### Aim of the task
Copy each line from the data that has the word "Designer" in it.

Dataset records
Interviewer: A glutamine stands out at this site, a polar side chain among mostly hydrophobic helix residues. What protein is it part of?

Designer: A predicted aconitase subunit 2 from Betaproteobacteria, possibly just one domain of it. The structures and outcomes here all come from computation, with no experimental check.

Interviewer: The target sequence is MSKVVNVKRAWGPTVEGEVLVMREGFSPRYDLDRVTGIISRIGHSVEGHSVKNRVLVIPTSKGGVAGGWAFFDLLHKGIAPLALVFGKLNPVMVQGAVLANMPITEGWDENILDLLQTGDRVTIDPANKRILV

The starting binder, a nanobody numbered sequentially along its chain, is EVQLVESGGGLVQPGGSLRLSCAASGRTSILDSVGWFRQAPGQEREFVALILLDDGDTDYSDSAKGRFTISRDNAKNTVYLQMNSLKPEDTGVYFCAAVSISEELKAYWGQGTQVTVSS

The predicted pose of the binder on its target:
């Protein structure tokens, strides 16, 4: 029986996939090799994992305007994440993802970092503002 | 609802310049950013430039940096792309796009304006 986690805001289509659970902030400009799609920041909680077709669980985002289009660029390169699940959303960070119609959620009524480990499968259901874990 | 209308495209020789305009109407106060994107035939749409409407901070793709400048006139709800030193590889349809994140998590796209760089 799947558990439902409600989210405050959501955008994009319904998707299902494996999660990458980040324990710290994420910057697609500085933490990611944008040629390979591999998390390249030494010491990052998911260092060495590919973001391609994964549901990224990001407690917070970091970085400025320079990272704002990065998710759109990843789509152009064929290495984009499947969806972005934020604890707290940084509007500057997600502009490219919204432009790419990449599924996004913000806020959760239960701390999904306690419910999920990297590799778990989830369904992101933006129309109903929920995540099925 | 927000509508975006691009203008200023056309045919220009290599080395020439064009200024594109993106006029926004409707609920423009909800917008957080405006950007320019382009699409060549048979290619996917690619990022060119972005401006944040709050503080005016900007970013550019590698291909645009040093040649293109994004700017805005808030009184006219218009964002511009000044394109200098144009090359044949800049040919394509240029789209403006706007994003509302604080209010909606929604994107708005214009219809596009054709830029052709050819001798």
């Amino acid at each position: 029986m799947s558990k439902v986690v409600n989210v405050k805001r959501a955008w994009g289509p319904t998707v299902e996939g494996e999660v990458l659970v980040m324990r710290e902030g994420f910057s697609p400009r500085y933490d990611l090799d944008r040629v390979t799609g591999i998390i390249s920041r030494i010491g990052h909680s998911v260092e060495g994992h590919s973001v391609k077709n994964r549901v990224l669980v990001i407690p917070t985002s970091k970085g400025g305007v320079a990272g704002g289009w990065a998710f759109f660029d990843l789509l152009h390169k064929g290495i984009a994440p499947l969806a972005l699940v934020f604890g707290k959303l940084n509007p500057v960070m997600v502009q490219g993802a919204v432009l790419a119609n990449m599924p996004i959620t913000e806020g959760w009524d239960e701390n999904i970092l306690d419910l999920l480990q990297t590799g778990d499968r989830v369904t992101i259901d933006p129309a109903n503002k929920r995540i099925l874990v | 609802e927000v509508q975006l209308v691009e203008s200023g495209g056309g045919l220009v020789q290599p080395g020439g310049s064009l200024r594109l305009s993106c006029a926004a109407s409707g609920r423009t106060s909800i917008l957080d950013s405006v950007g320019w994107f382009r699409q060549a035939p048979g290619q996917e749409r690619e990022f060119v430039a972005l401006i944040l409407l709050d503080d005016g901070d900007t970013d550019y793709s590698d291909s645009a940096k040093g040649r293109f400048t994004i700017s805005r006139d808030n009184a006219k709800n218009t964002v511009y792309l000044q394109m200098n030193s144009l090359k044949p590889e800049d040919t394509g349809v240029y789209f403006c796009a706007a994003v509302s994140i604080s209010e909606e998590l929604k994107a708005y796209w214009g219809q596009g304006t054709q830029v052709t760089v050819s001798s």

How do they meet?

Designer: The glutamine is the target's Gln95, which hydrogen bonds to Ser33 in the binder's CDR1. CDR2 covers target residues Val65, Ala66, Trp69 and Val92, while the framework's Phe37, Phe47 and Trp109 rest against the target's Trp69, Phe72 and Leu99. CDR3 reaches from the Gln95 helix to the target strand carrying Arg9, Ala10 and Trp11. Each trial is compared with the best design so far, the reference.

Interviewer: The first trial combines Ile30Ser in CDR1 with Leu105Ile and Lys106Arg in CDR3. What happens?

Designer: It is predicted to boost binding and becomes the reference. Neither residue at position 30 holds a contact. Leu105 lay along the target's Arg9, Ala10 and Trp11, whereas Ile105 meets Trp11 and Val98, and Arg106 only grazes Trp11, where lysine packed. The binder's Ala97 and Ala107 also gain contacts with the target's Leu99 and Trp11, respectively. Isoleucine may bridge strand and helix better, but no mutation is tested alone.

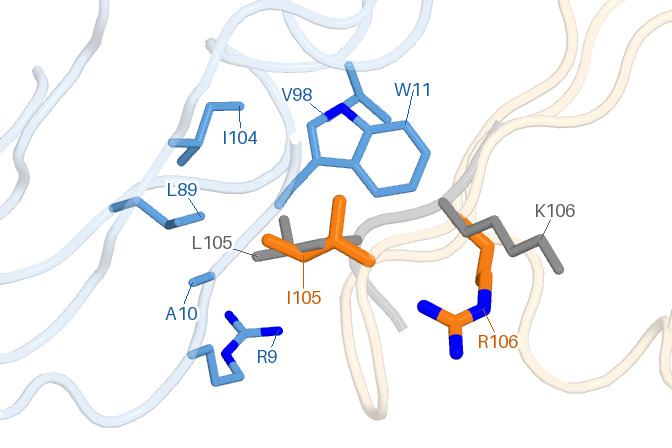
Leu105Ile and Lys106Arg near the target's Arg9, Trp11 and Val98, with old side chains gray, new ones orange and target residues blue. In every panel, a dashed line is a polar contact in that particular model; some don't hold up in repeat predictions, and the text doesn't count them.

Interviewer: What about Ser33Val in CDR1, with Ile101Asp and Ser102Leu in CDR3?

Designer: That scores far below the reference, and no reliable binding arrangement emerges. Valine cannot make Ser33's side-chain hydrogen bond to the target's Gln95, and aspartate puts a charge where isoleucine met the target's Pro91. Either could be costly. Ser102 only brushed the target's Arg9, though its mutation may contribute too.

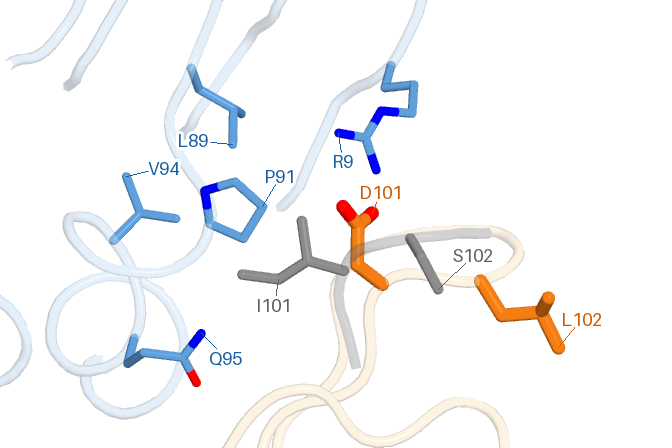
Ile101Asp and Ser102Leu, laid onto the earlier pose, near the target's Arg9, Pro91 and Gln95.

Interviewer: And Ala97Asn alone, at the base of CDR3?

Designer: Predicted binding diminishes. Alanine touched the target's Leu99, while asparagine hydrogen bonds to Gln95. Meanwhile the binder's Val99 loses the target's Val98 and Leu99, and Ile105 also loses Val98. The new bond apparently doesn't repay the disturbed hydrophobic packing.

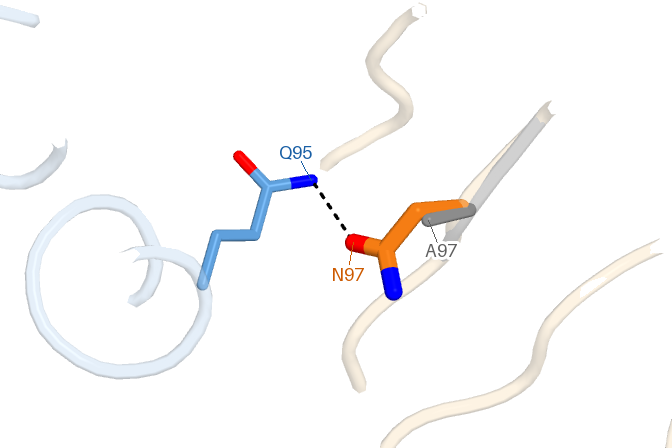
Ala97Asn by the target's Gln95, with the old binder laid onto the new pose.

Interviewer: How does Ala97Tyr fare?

### Exercise result
Designer: A predicted aconitase subunit 2 from Betaproteobacteria, possibly just one domain of it. The structures and outcomes here all come from computation, with no experimental check.
Designer: The glutamine is the target's Gln95, which hydrogen bonds to Ser33 in the binder's CDR1. CDR2 covers target residues Val65, Ala66, Trp69 and Val92, while the framework's Phe37, Phe47 and Trp109 rest against the target's Trp69, Phe72 and Leu99. CDR3 reaches from the Gln95 helix to the target strand carrying Arg9, Ala10 and Trp11. Each trial is compared with the best design so far, the reference.
Designer: It is predicted to boost binding and becomes the reference. Neither residue at position 30 holds a contact. Leu105 lay along the target's Arg9, Ala10 and Trp11, whereas Ile105 meets Trp11 and Val98, and Arg106 only grazes Trp11, where lysine packed. The binder's Ala97 and Ala107 also gain contacts with the target's Leu99 and Trp11, respectively. Isoleucine may bridge strand and helix better, but no mutation is tested alone.
Designer: That scores far below the reference, and no reliable binding arrangement emerges. Valine cannot make Ser33's side-chain hydrogen bond to the target's Gln95, and aspartate puts a charge where isoleucine met the target's Pro91. Either could be costly. Ser102 only brushed the target's Arg9, though its mutation may contribute too.
Designer: Predicted binding diminishes. Alanine touched the target's Leu99, while asparagine hydrogen bonds to Gln95. Meanwhile the binder's Val99 loses the target's Val98 and Leu99, and Ile105 also loses Val98. The new bond apparently doesn't repay the disturbed hydrophobic packing.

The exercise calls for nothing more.